Marina’s long journey home
Marina Strokach heard explosions in her own home in the first hours of the war. Because Gorenko, where Marina lived with her husband and son, is in the Buchansky district near Kiev, where the enemy tried to reach first.
Marina’s story is akin to that of many Ukrainians who lived in the Buchansky district of Kyiv. At first they hid and slept in basements, or on the floor by the walls. They listened to every loud sound and wondered how close and dangerous it was. When shelling became heavier and more frequent, and fighter jets and helicopters were constantly circling overhead, we set off to the west, saving children above all else. We drove wherever we could see, with no one we knew or where we were going.
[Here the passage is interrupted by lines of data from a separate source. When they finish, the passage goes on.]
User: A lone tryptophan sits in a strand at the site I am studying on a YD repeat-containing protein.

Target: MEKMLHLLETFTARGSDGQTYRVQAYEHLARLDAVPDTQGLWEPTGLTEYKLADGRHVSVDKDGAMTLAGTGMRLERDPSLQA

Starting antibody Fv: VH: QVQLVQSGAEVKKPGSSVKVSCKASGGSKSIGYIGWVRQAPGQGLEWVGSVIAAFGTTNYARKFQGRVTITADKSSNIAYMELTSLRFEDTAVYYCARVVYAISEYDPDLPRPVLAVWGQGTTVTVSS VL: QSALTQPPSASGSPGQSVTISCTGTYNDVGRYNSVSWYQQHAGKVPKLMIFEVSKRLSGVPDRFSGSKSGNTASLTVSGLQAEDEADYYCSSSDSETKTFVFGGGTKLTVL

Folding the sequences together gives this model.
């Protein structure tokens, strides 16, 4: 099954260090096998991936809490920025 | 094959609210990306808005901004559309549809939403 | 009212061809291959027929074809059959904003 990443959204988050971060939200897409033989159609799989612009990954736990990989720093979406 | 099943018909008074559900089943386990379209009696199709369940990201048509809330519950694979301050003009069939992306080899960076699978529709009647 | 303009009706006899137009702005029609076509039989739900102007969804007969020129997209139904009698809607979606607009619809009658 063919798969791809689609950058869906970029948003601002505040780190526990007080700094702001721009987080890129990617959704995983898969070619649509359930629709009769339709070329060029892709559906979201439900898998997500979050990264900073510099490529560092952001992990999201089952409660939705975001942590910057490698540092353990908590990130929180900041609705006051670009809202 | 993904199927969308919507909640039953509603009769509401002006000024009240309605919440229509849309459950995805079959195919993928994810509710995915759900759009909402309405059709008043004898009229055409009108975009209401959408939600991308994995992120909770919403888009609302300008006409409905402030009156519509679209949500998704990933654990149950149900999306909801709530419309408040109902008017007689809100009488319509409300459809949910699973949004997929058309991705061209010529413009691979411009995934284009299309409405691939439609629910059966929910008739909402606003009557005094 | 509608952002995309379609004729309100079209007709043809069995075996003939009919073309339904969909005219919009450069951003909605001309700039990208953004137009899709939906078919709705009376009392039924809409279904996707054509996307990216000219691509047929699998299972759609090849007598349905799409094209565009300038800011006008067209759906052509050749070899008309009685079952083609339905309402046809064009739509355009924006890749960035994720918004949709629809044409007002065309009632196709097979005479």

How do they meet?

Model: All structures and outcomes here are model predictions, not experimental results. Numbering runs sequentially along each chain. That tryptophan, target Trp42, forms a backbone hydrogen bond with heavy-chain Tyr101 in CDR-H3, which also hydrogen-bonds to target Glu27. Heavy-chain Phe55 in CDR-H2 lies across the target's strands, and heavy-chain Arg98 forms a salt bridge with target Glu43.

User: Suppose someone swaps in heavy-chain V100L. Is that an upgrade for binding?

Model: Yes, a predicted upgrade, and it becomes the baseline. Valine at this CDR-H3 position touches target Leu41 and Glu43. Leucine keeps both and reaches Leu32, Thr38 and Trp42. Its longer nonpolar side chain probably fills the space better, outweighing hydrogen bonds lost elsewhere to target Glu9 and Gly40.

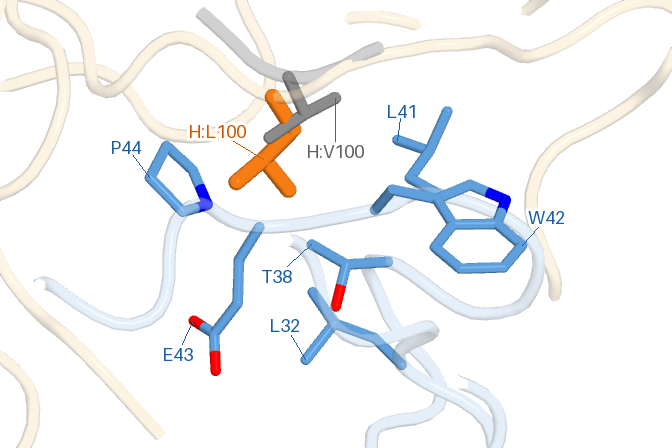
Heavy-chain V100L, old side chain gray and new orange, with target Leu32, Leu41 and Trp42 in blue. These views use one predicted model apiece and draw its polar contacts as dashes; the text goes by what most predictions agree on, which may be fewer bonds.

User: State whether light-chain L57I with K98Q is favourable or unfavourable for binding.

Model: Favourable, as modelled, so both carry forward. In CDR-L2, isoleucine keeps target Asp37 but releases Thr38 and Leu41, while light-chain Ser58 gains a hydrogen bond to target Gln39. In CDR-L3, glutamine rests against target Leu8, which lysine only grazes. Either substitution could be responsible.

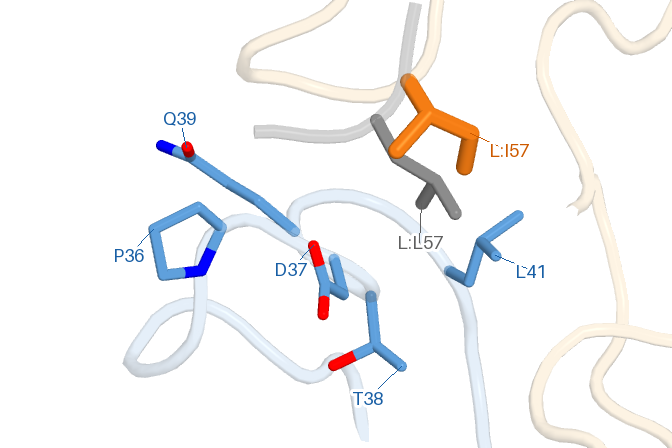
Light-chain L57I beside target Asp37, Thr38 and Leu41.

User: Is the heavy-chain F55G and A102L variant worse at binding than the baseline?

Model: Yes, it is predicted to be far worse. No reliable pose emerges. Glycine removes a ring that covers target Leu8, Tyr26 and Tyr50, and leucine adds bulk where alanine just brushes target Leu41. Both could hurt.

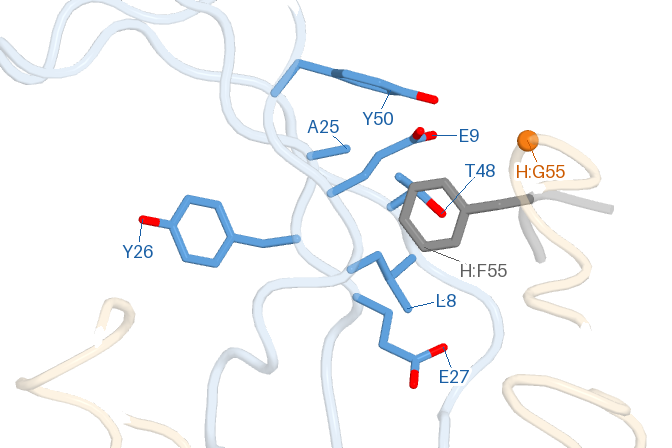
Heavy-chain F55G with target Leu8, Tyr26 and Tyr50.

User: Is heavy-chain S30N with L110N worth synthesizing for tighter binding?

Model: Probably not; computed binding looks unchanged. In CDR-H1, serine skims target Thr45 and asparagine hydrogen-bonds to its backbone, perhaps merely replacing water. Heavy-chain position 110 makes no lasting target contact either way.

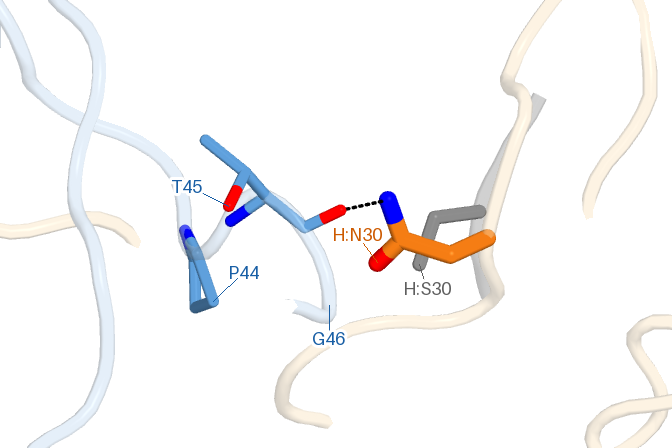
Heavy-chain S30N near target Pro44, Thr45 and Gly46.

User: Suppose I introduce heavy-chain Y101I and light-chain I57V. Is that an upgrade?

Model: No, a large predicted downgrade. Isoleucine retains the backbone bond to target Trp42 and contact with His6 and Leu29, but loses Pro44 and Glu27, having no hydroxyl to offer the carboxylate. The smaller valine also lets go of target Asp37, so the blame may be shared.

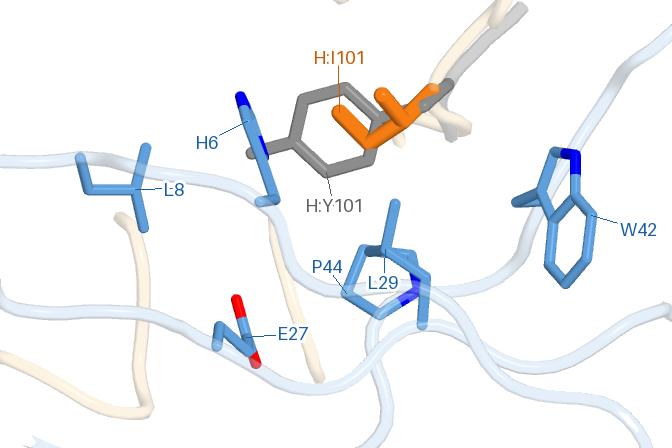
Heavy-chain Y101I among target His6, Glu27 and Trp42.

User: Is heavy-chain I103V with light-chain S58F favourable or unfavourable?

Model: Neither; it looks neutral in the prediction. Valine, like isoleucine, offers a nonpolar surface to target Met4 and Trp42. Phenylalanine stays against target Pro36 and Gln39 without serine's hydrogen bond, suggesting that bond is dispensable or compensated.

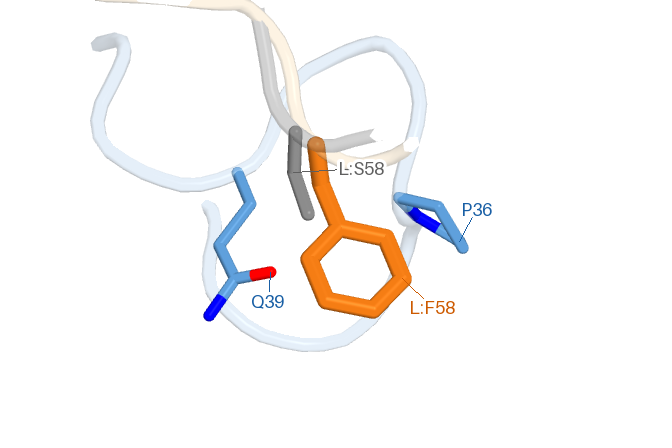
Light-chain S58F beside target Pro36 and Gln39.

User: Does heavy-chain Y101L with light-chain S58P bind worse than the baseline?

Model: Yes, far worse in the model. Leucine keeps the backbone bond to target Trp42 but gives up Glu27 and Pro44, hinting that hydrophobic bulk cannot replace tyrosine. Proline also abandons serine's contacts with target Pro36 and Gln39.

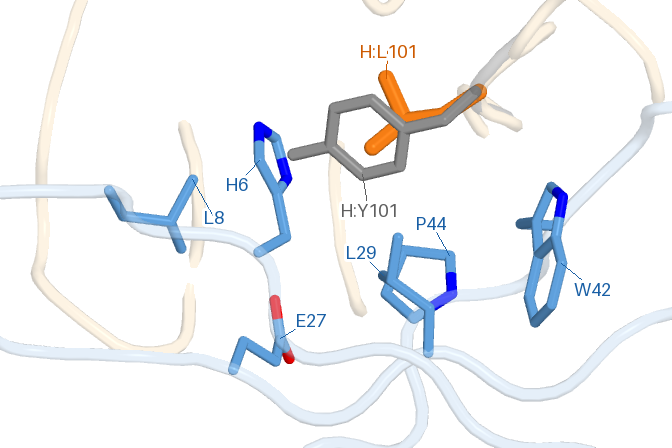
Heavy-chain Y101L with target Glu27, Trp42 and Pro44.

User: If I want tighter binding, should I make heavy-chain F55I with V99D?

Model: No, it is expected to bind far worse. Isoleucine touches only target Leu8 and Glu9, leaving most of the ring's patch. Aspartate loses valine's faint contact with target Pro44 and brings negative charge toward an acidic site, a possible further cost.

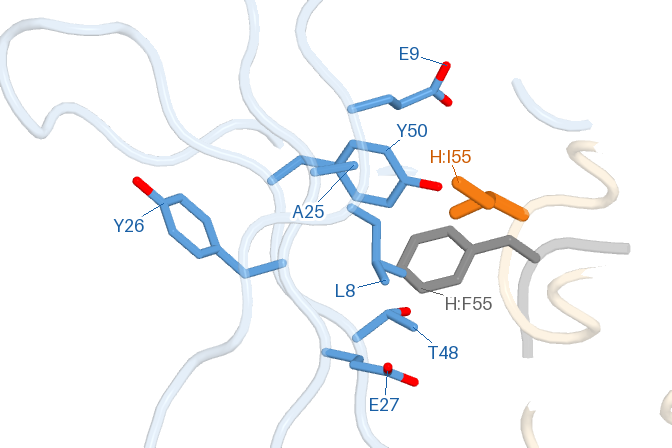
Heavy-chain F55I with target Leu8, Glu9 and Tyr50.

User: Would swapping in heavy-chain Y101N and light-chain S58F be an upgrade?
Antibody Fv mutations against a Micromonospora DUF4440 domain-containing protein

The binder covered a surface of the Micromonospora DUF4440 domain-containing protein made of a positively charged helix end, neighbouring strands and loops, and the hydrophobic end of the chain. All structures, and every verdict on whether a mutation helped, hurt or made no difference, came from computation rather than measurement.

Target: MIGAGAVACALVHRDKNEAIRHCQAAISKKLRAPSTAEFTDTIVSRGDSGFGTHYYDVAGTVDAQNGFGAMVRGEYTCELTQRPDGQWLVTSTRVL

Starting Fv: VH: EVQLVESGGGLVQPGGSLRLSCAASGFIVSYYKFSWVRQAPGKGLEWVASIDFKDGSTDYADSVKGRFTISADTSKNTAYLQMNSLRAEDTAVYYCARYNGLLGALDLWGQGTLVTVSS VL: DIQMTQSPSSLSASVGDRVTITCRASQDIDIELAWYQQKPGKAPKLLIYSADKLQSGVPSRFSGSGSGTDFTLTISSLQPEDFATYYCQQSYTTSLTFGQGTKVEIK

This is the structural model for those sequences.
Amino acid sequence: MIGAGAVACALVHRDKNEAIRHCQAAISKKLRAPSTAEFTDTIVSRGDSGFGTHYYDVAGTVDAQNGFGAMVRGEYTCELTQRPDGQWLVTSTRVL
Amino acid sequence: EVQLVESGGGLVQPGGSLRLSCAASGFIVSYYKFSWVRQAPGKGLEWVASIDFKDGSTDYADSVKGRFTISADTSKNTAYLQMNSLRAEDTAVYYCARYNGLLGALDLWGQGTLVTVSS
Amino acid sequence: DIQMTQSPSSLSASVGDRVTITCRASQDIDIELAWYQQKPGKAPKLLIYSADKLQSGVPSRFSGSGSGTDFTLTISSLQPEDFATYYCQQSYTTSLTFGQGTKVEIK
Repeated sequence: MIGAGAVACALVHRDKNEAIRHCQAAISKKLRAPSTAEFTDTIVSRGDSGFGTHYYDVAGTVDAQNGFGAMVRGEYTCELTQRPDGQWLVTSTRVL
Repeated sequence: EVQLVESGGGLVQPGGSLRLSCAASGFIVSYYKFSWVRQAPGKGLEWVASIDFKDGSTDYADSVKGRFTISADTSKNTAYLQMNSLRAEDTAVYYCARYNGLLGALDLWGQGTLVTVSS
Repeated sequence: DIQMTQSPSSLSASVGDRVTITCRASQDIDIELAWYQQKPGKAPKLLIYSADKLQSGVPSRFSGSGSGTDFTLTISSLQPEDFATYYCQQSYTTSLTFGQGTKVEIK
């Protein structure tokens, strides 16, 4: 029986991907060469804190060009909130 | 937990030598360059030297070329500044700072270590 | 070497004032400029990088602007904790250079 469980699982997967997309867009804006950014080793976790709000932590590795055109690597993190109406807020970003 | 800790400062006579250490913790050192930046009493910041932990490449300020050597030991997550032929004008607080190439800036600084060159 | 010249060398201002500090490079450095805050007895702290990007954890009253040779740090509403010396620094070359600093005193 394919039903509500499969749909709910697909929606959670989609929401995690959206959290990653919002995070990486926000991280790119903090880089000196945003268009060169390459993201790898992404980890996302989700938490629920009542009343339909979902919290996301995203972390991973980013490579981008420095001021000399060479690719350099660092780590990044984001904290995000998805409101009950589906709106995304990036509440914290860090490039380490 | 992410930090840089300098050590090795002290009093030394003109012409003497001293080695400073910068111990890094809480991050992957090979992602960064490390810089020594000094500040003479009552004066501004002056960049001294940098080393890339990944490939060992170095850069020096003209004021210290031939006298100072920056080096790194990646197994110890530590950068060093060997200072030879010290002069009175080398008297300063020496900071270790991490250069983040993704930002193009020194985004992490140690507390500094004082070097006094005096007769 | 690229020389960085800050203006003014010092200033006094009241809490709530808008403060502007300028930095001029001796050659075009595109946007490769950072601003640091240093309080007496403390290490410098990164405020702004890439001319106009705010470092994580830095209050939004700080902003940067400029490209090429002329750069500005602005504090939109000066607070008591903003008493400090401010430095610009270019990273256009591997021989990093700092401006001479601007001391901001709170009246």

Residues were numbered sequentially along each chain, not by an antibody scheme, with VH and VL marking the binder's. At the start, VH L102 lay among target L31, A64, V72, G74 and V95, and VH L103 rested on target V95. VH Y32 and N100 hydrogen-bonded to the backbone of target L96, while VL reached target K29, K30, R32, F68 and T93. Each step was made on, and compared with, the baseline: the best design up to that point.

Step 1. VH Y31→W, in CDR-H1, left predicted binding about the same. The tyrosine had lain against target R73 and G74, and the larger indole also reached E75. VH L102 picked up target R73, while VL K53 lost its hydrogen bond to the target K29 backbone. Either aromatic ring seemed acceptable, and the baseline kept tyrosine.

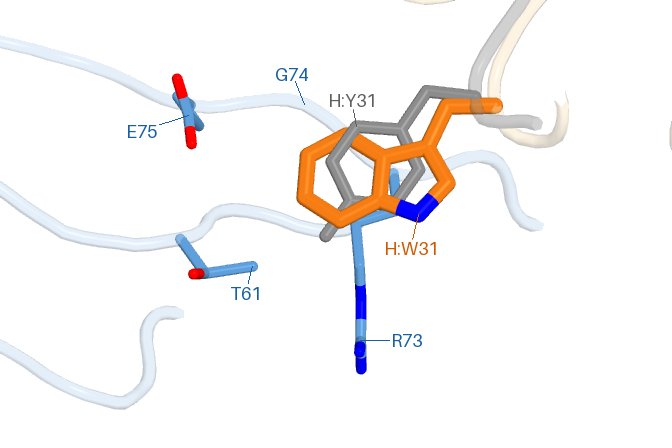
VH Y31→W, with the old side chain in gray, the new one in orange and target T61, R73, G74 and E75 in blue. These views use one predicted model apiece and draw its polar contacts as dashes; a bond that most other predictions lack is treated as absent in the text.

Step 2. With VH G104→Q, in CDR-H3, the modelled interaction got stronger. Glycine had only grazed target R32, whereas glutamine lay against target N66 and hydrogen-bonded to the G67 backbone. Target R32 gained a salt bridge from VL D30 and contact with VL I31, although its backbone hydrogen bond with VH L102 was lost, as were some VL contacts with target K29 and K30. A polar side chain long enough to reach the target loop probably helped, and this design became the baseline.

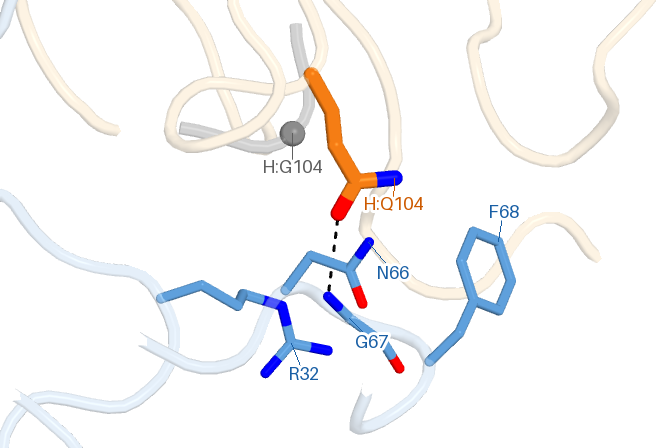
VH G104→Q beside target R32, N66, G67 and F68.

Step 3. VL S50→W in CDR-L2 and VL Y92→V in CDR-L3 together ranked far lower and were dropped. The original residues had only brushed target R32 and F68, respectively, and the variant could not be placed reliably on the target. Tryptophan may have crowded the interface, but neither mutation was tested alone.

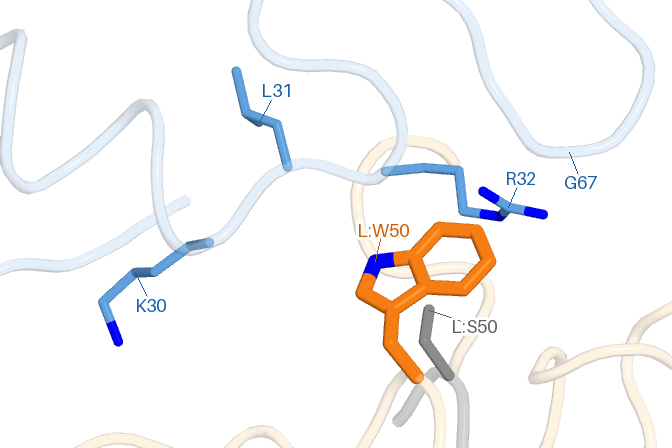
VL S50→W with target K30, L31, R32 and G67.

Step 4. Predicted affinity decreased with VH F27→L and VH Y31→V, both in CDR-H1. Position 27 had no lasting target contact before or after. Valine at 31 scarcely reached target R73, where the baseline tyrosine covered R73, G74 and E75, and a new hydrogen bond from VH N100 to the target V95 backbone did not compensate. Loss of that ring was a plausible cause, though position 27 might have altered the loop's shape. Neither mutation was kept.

Fortunately there were kind people who helped, guided and supported them. This is how Marina’s family ended up in Boryslav in Lviv oblast. Here in a private sanatorium, which the owners had turned into a shelter for families like Marina’s, they stayed until April, waiting for the liberation of their village, and returned home.
“The windows flew out along with the frames, shell debris battered the roof, the walls, the mangled yard. There is no gas or electricity. But it warms my heart to think that despite all the hardships we are home!” — Marina says.
Now Marina, a nurse by profession, is looking for a job and needs money to rebuild her damaged house.
#Hostline provided Marina’s family with targeted financial support.